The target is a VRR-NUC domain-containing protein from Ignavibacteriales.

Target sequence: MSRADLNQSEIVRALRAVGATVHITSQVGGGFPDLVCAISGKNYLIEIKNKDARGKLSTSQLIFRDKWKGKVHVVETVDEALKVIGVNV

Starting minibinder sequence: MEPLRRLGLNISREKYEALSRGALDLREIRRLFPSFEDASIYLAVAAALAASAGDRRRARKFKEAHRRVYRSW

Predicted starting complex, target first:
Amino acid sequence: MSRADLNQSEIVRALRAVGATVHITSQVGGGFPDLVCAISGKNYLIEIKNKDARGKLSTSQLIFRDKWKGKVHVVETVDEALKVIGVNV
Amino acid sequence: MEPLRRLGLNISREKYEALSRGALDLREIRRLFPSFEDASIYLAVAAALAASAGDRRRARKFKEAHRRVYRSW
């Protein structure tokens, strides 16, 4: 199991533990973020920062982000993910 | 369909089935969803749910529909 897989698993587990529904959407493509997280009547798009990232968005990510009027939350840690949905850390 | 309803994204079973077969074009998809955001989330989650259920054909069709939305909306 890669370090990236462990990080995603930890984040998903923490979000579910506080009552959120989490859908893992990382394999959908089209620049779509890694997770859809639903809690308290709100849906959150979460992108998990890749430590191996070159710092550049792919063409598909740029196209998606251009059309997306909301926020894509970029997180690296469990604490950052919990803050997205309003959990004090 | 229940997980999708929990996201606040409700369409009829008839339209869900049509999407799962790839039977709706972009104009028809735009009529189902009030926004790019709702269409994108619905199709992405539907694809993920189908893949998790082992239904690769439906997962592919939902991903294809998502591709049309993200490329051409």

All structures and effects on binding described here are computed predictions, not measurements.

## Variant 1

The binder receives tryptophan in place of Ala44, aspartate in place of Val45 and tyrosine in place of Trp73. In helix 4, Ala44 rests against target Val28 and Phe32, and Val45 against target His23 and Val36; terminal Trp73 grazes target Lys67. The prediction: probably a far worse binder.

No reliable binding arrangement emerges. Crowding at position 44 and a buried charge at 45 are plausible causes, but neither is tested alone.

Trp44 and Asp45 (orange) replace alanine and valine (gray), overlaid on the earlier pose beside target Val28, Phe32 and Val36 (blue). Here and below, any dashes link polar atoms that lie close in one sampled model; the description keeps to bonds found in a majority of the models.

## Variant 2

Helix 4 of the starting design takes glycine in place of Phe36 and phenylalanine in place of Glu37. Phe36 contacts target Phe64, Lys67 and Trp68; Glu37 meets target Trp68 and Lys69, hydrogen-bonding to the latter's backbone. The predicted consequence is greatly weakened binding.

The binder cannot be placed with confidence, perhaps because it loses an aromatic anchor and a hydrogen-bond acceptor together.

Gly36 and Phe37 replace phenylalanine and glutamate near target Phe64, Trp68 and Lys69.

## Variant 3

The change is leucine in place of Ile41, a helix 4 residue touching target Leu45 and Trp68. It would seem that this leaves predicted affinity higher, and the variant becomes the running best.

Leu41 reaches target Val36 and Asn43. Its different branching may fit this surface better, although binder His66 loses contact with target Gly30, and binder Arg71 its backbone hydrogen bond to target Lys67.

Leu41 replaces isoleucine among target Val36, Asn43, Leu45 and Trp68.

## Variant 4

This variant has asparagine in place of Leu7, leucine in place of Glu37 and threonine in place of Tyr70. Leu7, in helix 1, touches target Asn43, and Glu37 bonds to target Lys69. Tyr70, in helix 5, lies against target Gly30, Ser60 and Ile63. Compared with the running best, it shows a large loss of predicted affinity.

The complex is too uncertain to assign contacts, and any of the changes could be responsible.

------------------------------------------------

__What to work on__. Scan the lines above, and whenever one holds the string "MEPLRRLGLNISREKYEALSRGALDLREIRRLFPSFEDASIYLAVAAALAASAGDRRRARKFKEAHRRVYRSW", copy it.

__Output of the task__.
Starting minibinder sequence: MEPLRRLGLNISREKYEALSRGALDLREIRRLFPSFEDASIYLAVAAALAASAGDRRRARKFKEAHRRVYRSW
Amino acid sequence: MEPLRRLGLNISREKYEALSRGALDLREIRRLFPSFEDASIYLAVAAALAASAGDRRRARKFKEAHRRVYRSW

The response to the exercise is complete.